Nothing can quite prepare us for the maelstrom of Four Talks, an initially dumbfounding installation that takes over an entire room. A jarring onslaught of site-specific graffiti covers every inch of the black-painted floor and walls, turning them into a three-dimensional chalkboard. The soundscape is equally destabilizing, with words, chirps, violin notes, rain, and more competing for attention. And then there are the four sculptures. In My Day Beats Your Year (The Parrot) (2010/21), a mechanized parrot cocks its head back and forth as it opines about beauty and government funding in a low, computerized voice. The Witness Protection Program (The Raven) (2020) features a giant, glistening raven lamenting a partner who never returned to Noah’s ark after searching for land in the aftermath of the deluge. Gilded like an artifact from an Egyptian tomb, the repurposed canoe in To Carry Heart’s Tide (The Canoe) (2020), bleeds a pool of gold from faulty repairs. Finally, the glassware on the small shelf in What Time Can Do (Shaking Shelf) (2021) trembles ever so slightly to the vibrations of a passing train. Inside this all-encompassing poetry slam, we enter Anderson’s head as she creeps into ours. We grasp the urgency and the scope of her alarm, but can’t seem to make a move.

In the last room, we can rest our elbows in the shallow surface depressions of The Handphone Table (1978/2017) and feel the frisson of a faint electronic score. We’ve come full circle. Facing us, Anderson, as seen in a 1977 video, plays words on her tape-bow violin. “The Weather” may take its title from a prosaic topic of small talk, but it expands into a complex inquiry about the existential state of America,
our relationship to each other and the planet.
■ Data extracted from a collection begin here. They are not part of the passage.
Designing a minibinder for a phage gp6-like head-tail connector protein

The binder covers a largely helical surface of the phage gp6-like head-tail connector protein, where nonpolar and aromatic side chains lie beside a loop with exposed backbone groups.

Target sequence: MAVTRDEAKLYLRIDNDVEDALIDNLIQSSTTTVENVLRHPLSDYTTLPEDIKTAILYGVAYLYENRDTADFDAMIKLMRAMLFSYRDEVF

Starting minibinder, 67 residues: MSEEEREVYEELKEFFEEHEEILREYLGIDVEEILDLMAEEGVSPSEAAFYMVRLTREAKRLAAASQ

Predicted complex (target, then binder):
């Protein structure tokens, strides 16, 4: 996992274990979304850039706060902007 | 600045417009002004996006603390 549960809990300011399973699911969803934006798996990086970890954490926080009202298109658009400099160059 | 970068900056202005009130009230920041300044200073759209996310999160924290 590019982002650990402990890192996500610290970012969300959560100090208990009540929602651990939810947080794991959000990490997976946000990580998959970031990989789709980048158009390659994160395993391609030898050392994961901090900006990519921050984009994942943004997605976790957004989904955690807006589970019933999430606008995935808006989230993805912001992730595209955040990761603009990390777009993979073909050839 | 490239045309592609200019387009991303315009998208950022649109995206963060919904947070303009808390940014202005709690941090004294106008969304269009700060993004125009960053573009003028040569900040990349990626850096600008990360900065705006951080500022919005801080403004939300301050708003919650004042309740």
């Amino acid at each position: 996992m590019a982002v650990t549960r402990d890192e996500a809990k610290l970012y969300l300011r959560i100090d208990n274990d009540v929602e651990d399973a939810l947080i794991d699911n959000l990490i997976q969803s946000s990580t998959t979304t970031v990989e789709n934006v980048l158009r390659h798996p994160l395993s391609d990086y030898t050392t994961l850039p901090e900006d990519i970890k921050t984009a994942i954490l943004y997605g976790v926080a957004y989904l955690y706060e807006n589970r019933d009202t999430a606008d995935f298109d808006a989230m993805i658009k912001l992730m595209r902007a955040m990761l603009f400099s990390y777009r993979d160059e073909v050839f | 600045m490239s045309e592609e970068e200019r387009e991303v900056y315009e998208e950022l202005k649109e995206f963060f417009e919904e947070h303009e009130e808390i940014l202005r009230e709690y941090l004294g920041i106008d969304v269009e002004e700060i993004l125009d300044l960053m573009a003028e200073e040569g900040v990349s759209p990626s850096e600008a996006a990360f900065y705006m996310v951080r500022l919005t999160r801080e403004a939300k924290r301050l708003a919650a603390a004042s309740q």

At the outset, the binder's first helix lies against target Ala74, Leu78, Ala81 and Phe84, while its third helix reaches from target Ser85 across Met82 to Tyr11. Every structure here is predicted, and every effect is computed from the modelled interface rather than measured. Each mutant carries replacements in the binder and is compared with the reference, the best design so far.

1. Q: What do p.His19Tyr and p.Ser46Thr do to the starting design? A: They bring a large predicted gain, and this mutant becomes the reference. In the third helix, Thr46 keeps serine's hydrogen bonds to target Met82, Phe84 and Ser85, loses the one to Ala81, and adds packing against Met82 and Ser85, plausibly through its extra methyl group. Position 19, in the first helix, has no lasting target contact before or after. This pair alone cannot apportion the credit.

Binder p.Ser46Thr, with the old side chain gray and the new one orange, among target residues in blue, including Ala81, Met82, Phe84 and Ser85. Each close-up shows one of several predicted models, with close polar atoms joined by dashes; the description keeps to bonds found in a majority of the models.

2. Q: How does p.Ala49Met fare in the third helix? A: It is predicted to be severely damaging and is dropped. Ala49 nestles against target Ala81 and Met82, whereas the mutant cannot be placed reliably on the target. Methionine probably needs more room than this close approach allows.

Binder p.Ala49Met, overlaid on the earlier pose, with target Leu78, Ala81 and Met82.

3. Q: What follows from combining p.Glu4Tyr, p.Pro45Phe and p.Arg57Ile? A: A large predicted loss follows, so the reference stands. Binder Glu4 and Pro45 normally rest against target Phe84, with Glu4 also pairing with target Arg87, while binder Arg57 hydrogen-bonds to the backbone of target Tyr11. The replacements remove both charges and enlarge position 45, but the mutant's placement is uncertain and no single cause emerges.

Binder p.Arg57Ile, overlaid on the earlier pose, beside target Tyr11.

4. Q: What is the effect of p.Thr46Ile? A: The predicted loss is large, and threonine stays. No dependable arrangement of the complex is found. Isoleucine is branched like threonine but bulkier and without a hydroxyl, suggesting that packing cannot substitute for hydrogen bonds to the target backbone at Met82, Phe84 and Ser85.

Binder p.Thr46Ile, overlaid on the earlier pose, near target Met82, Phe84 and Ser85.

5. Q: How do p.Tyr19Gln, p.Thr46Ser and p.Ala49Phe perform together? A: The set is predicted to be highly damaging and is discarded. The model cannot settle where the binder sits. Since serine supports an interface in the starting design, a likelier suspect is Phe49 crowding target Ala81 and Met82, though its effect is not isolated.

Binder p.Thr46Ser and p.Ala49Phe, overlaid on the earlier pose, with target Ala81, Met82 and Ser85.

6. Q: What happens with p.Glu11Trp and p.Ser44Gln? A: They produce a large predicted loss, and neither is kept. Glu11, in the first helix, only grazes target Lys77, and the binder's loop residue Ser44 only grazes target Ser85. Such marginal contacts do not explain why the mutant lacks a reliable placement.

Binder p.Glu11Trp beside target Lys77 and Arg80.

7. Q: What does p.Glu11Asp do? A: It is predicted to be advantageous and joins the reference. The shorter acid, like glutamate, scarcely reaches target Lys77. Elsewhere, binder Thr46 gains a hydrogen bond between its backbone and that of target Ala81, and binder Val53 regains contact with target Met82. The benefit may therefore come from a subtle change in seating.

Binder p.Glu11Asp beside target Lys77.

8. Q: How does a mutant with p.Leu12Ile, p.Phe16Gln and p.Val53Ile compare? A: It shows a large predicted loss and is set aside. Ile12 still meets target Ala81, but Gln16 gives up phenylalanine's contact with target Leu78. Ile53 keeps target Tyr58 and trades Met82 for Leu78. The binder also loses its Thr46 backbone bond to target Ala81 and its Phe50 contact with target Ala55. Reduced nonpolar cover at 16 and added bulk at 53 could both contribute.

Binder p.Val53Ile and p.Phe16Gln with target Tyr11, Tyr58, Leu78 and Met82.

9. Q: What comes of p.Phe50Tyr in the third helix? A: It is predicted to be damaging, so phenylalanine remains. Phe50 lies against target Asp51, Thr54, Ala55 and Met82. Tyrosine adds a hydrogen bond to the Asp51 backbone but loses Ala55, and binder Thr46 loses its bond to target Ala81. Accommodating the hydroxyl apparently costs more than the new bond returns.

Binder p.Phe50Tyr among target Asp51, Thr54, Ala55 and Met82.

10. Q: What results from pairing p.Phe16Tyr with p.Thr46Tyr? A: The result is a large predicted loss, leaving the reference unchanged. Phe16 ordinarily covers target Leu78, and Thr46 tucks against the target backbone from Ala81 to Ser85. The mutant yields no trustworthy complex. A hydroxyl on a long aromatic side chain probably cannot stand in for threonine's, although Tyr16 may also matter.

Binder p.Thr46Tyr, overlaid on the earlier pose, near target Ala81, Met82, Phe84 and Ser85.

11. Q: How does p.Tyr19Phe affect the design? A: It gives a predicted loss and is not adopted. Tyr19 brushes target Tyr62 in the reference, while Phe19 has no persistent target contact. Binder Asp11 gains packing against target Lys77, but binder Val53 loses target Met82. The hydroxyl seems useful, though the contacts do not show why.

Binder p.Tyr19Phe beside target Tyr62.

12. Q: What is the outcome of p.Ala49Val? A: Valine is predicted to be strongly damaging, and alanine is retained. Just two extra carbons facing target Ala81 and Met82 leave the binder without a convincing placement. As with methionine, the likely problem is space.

Along the way, it charts a meandering story anchored in the present, with ties to the past and eyes on the future. Within the network of fractured scenes and vignettes, each work offers a singular opportunity for discovery. But arguably, the biggest takeaway is the creation of a social space where we can reflect and explore, a liminal zone at once deeply personal, mythic, and factual, all orchestrated with Anderson’s deliberate unpredictability.